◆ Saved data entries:
>>
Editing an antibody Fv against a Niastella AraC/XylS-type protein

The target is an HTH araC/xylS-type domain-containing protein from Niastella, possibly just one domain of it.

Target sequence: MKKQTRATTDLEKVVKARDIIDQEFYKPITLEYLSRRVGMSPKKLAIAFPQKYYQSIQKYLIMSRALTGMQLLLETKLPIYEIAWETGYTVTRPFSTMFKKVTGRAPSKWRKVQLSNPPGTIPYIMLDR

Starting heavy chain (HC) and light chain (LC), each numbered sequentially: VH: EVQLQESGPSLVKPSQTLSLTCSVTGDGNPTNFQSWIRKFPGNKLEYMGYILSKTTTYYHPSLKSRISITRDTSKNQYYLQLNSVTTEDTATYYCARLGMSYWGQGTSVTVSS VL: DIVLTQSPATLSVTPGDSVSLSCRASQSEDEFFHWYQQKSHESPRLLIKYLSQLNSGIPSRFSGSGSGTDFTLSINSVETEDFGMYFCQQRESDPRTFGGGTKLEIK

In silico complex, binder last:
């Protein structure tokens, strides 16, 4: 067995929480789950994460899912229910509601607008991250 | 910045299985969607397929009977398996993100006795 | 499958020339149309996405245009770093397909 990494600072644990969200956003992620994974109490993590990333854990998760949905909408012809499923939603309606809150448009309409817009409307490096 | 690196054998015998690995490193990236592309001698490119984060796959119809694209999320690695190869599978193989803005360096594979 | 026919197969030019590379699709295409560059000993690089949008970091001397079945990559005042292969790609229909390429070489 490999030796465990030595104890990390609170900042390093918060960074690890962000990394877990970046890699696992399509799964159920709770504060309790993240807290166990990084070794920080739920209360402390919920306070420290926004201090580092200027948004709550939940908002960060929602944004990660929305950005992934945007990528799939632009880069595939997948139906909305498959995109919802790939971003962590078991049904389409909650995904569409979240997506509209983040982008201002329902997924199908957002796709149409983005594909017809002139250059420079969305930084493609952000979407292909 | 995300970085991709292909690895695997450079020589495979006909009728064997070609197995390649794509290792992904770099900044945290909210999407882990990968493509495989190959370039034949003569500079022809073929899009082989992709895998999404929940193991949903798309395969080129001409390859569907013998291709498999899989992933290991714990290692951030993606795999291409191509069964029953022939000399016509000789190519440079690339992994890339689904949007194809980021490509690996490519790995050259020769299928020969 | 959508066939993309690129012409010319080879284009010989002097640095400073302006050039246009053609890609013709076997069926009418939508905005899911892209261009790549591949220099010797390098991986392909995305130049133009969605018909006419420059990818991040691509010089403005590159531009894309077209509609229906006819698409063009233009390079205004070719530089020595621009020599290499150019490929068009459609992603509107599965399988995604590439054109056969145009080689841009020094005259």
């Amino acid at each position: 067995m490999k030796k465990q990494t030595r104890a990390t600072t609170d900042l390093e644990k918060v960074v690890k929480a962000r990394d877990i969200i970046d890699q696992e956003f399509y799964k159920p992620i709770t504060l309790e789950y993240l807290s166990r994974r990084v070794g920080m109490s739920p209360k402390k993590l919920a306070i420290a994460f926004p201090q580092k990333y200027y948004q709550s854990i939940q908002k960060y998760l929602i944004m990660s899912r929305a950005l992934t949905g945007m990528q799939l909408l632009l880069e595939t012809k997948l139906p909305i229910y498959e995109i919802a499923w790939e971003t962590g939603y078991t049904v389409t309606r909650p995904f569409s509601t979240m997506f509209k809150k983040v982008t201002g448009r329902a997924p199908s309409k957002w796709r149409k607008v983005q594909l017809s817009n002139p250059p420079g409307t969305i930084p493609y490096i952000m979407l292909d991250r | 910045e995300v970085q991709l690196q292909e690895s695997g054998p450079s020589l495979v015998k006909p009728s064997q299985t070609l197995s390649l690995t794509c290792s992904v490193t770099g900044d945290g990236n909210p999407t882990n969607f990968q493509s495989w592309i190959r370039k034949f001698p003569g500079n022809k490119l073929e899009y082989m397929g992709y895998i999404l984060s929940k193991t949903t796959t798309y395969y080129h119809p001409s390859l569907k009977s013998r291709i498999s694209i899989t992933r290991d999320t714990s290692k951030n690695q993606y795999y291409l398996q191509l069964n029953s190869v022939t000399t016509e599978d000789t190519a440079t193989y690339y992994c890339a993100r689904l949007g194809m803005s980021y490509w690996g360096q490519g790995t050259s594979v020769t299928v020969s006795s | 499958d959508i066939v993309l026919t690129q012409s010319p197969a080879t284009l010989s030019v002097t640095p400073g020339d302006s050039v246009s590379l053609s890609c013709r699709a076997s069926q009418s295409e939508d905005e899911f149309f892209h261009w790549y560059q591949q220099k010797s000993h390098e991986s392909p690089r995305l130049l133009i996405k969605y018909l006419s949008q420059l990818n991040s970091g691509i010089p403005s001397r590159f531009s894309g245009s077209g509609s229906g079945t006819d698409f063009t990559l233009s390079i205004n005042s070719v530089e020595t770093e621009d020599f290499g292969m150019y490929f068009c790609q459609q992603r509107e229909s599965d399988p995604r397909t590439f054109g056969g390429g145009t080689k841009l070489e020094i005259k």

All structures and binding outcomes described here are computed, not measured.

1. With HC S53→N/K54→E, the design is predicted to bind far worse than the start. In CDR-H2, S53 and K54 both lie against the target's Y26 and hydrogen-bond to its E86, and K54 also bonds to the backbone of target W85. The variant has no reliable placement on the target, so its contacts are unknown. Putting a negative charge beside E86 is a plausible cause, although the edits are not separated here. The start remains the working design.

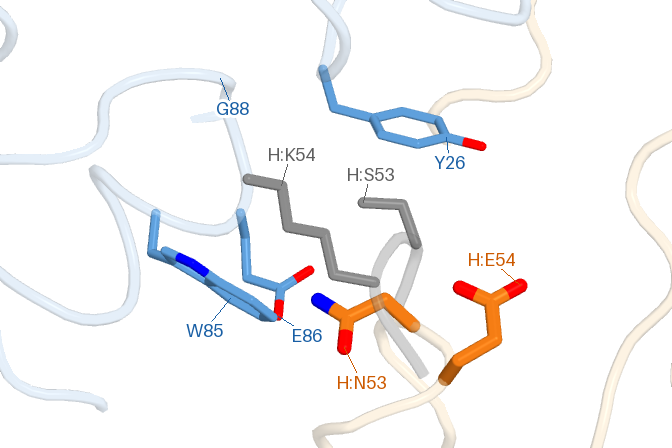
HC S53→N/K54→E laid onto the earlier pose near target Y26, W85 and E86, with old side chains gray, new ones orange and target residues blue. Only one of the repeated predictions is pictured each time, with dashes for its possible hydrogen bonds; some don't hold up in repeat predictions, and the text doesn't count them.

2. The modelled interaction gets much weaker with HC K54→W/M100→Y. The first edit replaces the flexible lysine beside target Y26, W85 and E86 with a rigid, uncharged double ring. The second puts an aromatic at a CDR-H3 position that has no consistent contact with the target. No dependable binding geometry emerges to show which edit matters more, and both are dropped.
<<
>>
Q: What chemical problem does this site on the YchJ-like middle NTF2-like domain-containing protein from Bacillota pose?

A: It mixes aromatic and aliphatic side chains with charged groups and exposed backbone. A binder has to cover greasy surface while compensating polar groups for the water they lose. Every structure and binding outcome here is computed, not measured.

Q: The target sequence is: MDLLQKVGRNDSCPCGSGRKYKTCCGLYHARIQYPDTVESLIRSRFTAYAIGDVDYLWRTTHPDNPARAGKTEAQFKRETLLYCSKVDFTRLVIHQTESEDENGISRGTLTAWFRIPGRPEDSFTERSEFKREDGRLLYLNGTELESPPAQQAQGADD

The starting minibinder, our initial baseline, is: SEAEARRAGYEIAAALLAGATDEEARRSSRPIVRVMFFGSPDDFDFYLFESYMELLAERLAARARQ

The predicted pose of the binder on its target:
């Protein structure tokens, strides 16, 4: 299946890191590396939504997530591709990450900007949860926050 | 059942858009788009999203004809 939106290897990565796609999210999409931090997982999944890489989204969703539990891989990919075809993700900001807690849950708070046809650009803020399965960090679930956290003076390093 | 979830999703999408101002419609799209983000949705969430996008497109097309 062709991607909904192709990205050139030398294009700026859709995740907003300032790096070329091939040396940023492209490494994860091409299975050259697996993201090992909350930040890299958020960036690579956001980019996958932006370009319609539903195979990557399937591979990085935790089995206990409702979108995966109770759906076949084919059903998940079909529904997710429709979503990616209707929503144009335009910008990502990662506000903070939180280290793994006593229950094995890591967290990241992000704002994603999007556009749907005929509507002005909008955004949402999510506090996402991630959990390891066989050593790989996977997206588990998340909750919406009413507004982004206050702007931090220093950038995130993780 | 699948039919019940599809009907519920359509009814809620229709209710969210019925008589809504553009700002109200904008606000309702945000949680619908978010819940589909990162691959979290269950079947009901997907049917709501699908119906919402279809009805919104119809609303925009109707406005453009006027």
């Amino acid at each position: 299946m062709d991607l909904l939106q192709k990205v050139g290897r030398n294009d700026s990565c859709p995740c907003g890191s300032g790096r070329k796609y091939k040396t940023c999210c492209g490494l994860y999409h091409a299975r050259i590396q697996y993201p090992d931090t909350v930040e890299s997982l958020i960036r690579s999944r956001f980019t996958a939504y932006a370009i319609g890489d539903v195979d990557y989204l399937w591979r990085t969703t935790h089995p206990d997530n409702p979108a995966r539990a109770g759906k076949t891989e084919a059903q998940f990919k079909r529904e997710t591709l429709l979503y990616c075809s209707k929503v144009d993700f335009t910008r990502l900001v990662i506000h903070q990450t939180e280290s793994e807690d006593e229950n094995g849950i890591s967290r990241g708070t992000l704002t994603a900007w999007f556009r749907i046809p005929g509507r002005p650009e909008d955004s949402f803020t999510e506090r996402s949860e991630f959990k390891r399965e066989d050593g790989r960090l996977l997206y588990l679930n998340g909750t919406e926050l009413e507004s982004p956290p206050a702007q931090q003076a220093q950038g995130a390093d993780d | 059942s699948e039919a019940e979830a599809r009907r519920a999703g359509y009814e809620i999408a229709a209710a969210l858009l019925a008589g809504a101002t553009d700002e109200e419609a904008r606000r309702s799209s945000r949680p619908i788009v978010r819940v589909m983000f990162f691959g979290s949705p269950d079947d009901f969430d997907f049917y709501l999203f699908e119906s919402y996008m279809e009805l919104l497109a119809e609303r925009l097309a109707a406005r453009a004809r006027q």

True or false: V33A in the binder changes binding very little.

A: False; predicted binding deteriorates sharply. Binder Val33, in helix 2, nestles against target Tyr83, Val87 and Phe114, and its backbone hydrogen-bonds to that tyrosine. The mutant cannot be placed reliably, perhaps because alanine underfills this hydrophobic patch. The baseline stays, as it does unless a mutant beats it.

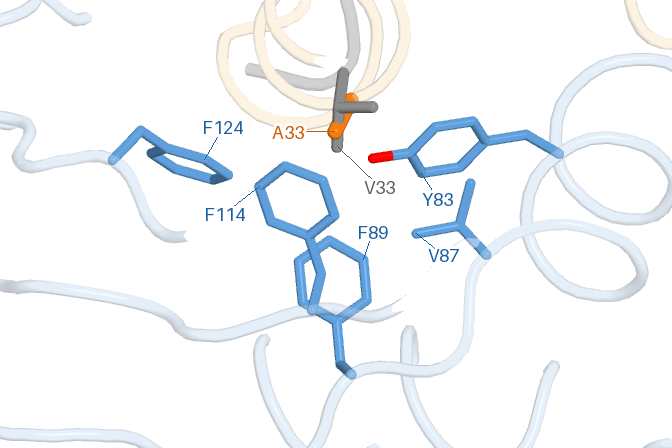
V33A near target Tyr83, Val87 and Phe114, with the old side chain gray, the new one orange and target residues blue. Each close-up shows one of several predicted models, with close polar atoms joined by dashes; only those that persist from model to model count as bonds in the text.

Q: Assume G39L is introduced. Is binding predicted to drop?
<<
The answer is the run of lines above from the line containing "Editing an antibody" through the line containing "The target is", copied exactly and alone.

Editing an antibody Fv against a Niastella AraC/XylS-type protein

The target is an HTH araC/xylS-type domain-containing protein from Niastella, possibly just one domain of it.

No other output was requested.